Why are all trains bullet-shaped, and all bullets fast? Think how many lives would be saved if, using U.S. trains as a model, some scientist were to invent a slow-moving bullet. But this can never happen, because we passed a law that prohibits scientists from caring about life. To care is illogical.
And when you walk into a café, there are always a few customers sitting here and there, perhaps mingling. There's never absolutely zero people, and the place is never packed wall-to-wall with sardines. Unless you visit the café after hours, in the blackest part of the night: THEN the place is deserted; and sardines burst from the door when you open it. This is because we all still follow the dictates of the nine-to-five job schedule; and the last thing that an owner of a café must do before closing up shop is to fill it with packing pellets, in case the café gets shipped overnight to the Far Eastern Islands. And if you don't have packing pellets, just use sardines.
Also: why do all of Shakespeare's play have indistinguishable twins being separated in shipwrecks and then dressing as the opposite sex? And why is everyone always falling in love with the only person in the world who does not like them?

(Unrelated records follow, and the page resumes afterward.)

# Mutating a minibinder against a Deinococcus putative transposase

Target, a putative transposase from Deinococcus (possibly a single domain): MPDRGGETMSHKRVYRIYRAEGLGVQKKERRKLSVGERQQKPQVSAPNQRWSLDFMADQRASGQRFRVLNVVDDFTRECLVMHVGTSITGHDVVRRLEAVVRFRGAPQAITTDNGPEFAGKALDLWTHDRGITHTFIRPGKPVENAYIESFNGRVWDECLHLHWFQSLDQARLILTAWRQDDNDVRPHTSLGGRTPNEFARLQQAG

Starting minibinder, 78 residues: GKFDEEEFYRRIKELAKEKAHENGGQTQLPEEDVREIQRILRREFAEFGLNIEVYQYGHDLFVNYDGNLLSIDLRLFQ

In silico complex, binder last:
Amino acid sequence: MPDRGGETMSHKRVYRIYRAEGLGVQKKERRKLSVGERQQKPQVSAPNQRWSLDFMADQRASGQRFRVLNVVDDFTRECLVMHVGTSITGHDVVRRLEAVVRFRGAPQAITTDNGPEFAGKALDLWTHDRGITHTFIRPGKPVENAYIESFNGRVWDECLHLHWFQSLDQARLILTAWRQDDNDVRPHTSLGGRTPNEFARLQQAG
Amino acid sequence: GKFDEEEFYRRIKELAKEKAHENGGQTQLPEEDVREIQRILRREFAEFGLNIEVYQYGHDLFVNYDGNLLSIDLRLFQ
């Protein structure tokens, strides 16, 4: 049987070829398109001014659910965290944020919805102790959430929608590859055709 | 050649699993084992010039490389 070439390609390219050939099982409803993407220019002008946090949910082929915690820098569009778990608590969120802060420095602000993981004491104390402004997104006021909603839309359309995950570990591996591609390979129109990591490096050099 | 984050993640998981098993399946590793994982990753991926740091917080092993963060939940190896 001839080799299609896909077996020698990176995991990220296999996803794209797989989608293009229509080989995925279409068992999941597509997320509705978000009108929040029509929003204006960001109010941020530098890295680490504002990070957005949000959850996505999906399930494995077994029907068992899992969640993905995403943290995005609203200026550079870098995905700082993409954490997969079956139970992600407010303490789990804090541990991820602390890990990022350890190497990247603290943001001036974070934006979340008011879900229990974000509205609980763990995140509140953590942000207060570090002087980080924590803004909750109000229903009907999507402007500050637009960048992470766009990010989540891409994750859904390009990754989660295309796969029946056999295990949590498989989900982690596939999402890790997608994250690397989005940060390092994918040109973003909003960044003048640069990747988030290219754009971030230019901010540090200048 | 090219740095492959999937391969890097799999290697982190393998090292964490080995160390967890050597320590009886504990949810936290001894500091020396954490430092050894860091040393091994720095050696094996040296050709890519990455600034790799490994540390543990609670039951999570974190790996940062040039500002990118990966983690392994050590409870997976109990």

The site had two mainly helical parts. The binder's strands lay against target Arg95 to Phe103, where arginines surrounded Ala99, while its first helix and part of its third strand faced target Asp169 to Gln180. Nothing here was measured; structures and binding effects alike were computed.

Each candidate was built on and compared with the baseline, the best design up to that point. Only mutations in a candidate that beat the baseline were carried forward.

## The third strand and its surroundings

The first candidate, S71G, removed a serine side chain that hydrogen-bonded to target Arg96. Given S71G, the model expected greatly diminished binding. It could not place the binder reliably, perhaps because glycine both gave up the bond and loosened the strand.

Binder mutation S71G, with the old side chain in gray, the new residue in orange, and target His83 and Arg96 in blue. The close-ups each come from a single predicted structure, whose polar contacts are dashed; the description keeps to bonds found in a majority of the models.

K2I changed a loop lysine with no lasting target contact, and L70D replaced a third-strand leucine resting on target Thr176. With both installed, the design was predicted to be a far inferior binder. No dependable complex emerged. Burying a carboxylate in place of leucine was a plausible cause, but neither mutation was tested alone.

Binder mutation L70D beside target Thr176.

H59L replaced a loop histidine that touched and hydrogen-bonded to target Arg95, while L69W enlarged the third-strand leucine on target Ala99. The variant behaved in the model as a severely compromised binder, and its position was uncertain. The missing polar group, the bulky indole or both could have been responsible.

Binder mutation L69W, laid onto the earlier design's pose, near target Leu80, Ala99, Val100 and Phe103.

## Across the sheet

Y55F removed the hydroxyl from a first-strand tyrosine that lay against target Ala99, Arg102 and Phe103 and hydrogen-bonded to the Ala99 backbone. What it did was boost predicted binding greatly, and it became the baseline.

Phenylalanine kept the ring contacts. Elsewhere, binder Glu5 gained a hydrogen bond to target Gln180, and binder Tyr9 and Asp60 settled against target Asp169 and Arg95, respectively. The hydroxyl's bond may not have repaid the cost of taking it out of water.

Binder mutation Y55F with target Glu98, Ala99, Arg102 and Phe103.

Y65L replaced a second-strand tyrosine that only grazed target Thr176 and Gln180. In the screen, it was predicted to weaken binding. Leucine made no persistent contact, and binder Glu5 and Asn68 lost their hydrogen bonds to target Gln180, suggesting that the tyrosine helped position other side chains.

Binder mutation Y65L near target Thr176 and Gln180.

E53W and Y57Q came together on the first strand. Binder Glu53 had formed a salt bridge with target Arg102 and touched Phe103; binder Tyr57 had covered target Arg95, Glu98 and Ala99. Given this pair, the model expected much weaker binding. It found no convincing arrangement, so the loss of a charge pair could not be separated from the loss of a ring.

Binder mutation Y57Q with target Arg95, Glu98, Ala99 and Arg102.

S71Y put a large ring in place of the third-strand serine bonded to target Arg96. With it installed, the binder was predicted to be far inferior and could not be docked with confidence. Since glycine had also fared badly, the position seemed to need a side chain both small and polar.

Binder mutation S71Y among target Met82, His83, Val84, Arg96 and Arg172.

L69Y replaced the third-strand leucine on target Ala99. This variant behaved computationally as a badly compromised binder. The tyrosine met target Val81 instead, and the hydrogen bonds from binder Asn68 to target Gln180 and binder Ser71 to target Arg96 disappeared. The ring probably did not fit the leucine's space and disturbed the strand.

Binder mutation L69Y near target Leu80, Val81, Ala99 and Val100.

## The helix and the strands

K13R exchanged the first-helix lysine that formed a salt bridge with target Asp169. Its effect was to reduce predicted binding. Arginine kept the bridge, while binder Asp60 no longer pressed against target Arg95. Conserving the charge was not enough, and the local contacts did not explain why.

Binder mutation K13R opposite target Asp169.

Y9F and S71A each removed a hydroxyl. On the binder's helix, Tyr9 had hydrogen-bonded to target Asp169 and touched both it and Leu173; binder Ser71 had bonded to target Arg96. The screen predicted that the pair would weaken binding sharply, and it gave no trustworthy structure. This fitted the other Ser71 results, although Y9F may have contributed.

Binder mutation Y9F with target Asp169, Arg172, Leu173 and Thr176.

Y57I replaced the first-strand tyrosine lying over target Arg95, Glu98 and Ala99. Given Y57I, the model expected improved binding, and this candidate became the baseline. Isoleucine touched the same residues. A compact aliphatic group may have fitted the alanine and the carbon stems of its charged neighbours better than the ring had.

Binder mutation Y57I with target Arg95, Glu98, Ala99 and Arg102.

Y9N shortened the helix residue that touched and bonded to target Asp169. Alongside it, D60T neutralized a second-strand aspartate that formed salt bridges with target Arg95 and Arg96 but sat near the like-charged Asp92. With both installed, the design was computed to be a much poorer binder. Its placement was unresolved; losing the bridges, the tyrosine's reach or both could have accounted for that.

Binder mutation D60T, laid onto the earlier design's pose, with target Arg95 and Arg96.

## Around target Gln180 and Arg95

Finally, I find myself wanting to shout: "Why do all countries still have kings? Let's get rid of them!" Yet, on the other hand, I equally want to shout: "Why did we ever get rid of our kings? Let's bring them back!" Cuz it sux to have a king making bad decisions; but, at least, when bad decisions are made, you have one single person to blame. The thing that I find most annoying is when there's an unknown number of secret, private rulers making bad decisions; yet none of them can be held to account, as they remain in the shadows; thus their badness continues indefinitely as their power increases. Even worse, their powerless victims blame themselves for the bad that they suffer.
P.S.
I live in the Midwest USA, where it's currently winter: snow is everywhere, and it's deathly cold outside. I'm pleased with this. I only wish that everyone could feel so happy. Today is Friday, so I'm going to hit the ski hills; and then I have big weekend plans: On Saturday I'll enjoy the snowmobiling trails on my Polaris; then, on Sunday, I'll spend the afternoon at the open-air skating rink, and maybe even go ice-fishing later. Each night, when I come home, I will cuddle up under my thickest blanket and sip hot cocoa while reading my favorite book.